Price gains have been steadily slowing since December after a streak of double-digit annual price increases in late 2013 and early 2014. Eighteen of the 20 cities Case-Shiller tracks reported slower annual price gains in September than in August, with Charlotte and Dallas the only cities where annual price gains increased. Miami (10.3%) was the only city to report double-digit annual price gains.
CaseShiller

The chart above depicts the annual returns of the U.S. National, the 10-City Composite and the 20-City Composite Home Price Indices. The S&P/Case-Shiller U.S. National Home Price Index, which covers all nine U.S. census divisions, recorded a 4.8% annual gain in September 2014. The 10- and 20-City Composites posted year-over-year increases of 4.8% and 4.9%, compared to 5.5% and 5.6% in August.
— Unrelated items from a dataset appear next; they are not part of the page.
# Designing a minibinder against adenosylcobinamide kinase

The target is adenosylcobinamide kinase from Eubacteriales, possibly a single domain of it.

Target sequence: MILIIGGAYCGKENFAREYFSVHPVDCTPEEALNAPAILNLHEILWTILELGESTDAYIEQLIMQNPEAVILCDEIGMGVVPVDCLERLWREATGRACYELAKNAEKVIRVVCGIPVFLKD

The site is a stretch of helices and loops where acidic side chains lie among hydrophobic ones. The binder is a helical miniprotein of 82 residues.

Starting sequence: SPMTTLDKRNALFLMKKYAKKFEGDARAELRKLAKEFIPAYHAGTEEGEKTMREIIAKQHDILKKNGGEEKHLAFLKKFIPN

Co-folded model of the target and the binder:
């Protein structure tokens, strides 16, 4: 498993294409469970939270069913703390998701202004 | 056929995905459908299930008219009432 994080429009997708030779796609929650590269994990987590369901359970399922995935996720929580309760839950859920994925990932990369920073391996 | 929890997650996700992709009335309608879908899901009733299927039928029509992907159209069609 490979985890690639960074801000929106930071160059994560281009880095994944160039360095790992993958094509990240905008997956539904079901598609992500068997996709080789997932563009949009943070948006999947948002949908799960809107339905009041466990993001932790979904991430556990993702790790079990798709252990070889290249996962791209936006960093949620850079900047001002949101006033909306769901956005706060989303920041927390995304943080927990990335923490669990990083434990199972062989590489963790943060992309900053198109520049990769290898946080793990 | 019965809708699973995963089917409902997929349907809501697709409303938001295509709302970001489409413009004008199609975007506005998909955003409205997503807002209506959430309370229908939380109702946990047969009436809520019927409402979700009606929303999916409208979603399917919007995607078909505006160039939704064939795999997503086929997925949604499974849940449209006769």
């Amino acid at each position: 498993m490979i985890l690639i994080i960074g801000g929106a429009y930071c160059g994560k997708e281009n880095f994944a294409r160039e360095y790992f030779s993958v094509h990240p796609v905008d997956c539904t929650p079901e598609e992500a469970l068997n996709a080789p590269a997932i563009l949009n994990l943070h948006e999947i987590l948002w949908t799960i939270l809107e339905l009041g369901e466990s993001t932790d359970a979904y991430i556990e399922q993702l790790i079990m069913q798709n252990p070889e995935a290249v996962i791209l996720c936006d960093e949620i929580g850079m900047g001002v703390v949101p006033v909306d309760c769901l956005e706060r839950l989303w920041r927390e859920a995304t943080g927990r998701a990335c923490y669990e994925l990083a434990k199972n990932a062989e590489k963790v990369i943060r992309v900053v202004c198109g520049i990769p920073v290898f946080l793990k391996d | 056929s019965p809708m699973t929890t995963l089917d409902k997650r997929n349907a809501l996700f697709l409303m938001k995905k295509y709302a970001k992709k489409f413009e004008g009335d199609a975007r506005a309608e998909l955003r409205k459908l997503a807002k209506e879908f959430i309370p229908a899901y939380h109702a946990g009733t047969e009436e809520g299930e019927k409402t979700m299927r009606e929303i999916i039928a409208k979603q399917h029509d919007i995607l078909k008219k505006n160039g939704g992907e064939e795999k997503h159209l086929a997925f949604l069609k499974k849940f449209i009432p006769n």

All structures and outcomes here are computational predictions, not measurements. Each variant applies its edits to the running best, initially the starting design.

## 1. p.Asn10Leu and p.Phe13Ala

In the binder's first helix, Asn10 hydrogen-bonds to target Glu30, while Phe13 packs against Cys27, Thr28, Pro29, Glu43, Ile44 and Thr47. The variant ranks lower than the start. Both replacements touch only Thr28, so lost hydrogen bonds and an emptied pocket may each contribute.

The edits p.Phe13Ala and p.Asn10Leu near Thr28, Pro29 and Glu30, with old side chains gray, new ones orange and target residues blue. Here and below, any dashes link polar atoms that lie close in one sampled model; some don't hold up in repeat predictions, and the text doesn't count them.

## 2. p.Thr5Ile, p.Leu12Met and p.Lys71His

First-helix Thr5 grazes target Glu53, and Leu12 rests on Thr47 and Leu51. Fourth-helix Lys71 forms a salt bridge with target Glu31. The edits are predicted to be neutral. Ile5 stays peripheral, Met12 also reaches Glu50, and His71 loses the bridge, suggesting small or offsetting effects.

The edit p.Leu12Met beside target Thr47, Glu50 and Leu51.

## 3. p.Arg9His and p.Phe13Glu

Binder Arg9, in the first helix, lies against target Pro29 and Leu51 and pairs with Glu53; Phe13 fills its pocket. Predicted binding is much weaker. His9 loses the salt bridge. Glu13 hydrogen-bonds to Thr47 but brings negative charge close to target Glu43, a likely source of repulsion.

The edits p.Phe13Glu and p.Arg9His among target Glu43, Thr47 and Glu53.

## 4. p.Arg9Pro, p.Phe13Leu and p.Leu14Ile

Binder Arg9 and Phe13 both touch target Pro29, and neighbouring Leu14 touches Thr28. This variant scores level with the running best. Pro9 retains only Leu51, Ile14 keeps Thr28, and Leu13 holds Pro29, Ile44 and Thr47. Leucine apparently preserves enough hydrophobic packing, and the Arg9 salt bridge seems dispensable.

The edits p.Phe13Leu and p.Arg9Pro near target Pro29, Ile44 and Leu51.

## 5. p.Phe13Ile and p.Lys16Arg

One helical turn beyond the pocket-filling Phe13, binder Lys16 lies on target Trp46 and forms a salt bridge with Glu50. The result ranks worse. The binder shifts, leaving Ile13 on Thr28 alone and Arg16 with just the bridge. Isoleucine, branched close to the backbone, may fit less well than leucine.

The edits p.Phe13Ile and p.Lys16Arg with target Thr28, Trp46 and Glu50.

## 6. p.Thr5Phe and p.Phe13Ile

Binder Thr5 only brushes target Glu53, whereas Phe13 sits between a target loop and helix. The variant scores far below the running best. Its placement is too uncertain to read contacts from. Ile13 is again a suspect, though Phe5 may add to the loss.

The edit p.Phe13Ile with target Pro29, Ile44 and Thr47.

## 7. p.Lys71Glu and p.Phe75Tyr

National Index, year-over-year change in prices (seasonally adjusted):

June 2013: 9.2%
July 2013: 9.7%
August 2013: 10.2%
September 2013: 10.7%
October 2013: 10.9%
November 2013: 10.8%
December 2013: 10.8%
January 2014: 10.5%
February 2014: 10.2%
March 2014: 9.0%
April 2014: 8.0%
May 2014: 7.1%
June 2014: 6.3%
July 2014: 5.6%
August 2014: 5.1%
September 2014: 4.8%

“Other housing statistics paint a mixed to slightly positive picture,” Blitzer said. “Housing starts held above one million at annual rates on gains in single family homes, sales of existing homes are gaining, builders’ sentiment is improving, foreclosures continue to be worked off and mortgage default rates are at precrisis levels. With the economy looking better than a year ago, the housing outlook for 2015 is stable to slightly better.”
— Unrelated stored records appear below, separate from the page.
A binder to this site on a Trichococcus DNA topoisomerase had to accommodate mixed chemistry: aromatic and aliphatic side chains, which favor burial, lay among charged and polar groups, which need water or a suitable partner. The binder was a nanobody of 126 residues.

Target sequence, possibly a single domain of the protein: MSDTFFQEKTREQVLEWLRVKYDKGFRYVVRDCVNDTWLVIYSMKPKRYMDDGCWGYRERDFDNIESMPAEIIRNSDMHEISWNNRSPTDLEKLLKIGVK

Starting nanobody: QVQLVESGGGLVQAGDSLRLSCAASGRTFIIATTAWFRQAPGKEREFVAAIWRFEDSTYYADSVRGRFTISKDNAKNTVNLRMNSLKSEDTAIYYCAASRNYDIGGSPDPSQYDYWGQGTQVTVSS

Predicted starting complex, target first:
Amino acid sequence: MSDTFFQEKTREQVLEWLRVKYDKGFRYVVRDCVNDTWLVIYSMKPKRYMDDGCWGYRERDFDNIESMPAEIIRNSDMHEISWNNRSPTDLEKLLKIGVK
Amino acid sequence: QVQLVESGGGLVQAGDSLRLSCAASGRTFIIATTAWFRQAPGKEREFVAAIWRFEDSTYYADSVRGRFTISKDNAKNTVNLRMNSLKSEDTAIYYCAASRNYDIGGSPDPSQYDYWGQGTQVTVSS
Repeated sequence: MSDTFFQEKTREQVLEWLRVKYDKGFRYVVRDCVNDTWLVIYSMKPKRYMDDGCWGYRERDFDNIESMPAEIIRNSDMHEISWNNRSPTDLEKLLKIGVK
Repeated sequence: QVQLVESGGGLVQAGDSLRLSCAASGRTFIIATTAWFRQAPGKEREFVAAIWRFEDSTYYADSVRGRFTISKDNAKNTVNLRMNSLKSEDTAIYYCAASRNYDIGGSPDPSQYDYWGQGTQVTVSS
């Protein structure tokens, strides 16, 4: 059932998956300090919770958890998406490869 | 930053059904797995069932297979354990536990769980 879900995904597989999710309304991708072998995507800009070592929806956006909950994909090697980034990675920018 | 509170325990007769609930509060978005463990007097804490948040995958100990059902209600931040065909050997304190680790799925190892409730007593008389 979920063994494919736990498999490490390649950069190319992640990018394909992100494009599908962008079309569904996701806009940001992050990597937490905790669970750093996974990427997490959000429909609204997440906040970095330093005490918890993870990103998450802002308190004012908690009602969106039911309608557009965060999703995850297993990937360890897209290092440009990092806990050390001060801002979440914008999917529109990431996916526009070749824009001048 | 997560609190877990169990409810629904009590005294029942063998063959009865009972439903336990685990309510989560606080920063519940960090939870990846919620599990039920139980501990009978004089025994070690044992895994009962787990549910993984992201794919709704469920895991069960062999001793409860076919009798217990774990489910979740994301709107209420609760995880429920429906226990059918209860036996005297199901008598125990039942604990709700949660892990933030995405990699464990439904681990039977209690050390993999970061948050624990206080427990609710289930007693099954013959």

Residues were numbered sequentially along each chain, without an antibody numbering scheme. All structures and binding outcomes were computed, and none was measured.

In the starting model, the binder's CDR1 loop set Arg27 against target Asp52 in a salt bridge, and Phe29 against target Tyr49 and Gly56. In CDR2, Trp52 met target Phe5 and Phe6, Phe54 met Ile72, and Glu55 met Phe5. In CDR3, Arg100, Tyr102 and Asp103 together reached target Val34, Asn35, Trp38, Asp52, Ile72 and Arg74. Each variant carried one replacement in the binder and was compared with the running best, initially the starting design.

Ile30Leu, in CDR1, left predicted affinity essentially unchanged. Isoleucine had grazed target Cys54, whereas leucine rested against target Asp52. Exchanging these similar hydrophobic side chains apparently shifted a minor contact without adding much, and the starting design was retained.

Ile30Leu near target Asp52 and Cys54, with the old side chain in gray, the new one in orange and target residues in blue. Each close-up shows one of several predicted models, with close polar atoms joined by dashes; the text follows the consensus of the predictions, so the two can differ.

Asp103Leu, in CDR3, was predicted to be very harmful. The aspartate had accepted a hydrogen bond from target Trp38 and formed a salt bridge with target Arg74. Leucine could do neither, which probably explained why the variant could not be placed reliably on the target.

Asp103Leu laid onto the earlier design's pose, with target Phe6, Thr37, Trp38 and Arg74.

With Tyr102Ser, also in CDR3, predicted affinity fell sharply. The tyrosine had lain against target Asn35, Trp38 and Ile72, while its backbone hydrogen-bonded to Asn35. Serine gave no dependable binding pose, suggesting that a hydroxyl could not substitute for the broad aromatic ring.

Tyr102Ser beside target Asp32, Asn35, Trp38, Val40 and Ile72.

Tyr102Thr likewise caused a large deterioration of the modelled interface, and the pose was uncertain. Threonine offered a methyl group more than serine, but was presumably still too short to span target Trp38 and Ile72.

Blitzer is referring to a report last week that showed housing starts (groundbreakings on new homes) down 2.8% in October, but still at a stronger pace than one year earlier. What’s more, single-family starts showed a 4.2% increase over the prior month. Also, in October existing (or previously-owned) home sales hit their fastest pace in more than one year. (Both reports are one month ahead of the S&P/Case-Shiller report, the industry standard but unfortunately with a two-month lag time.) Taken together, the data suggest that the rapid price gains seen late last year and in the first part of this year are mostly behind us.
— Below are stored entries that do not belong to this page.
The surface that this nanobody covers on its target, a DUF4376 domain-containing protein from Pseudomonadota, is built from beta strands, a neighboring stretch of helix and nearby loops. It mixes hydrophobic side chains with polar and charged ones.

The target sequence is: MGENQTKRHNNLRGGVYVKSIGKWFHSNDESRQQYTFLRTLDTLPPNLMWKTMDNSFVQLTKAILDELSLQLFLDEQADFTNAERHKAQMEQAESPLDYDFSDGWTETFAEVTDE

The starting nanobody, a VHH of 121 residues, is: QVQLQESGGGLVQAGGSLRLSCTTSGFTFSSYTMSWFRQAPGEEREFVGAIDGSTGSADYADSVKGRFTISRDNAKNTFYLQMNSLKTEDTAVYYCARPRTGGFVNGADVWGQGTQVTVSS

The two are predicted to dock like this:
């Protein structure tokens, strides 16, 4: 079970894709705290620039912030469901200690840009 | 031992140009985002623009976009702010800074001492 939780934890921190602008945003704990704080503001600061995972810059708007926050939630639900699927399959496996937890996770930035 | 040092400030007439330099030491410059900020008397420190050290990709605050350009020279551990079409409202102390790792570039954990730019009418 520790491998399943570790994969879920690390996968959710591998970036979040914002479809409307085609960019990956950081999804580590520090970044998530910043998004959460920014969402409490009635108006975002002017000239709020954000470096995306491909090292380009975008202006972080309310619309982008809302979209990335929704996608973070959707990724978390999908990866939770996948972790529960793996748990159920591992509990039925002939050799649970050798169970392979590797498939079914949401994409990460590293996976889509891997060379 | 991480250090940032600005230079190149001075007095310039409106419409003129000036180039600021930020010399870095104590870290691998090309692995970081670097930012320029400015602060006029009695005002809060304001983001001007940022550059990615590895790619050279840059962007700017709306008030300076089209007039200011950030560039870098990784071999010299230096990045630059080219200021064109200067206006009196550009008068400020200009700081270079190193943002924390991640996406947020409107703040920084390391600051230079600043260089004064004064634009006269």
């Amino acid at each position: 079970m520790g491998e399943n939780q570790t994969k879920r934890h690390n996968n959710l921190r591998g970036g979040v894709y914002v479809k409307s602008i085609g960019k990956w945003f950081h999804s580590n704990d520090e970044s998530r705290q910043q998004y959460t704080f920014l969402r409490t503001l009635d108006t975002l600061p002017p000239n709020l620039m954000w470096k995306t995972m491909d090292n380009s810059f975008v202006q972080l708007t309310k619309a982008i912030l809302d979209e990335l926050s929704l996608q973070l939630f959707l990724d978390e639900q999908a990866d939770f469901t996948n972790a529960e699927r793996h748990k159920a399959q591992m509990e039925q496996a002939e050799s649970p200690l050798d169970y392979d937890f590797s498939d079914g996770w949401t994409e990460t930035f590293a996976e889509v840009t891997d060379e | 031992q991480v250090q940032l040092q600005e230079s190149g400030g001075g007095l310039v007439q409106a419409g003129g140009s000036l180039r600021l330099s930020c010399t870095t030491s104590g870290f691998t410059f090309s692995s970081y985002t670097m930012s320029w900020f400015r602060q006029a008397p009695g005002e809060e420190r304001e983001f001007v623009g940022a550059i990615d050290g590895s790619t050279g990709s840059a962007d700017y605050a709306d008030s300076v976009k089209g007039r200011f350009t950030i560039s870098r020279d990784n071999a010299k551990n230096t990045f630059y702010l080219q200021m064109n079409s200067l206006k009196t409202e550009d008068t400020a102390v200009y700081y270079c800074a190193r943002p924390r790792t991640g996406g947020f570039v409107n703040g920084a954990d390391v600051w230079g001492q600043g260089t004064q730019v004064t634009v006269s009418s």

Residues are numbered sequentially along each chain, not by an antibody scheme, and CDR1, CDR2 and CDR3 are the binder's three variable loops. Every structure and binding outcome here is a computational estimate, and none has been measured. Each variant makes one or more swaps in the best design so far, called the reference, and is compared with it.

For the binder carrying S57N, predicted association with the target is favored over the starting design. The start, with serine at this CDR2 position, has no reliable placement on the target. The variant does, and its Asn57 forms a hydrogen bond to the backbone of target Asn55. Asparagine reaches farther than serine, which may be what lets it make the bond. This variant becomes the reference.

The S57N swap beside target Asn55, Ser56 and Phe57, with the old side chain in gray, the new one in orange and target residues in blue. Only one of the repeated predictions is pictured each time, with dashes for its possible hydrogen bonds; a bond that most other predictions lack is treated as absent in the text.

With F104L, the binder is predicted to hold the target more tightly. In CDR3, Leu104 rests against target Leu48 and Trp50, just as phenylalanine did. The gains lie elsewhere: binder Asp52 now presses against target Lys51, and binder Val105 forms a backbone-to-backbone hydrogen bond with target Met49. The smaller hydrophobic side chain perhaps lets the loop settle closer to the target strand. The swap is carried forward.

https://i0.wp.com/www.housingwire.com/ext/resources/images/editorial/Places/Phoenix.jpg

“The days of double-digit home value appreciation continue to rapidly fade away as more inventory comes on line, and the market is becoming more balanced between buyers and sellers,” said Stan Humphries, Zillow’s chief economist. “Like a perfectly prepared Thanksgiving turkey, it’s important for things to cool off a bit in the housing market, because too-fast appreciation risks burning both buyers and sellers. In this more sedate environment, buyers can take more time to find the right deal for them, and sellers can rest assured they won’t be left without a seat at the table when they turn around and become buyers. This slowdown is a critical step on the road back to a normal housing market, and as we approach the end of 2014, the housing market has plenty to be thankful for.”

As of September 2014, average home prices across the U.S. are back to their spring 2005 levels for the National Index (which covers 70% of the U.S. housing market), while both the 10-City and 20-City Composites are back to their autumn 2004 levels. For the city Composite indices, prices are still off their mid-summer 2006 peaks by about 15% to 17%. Prices have bounced back from their March 2012 lows by 28.8% and 29.6% for the 10-City and 20-City composites.

S&P/Case-Shiller is now releasing its National Home Price Index each month. Previously, it was published quarterly, while the 10-City and 20-City Composites were published monthly. The “July” numbers above for the National Index above reflect a roll-up of data for the three-month average of May, June and July prices.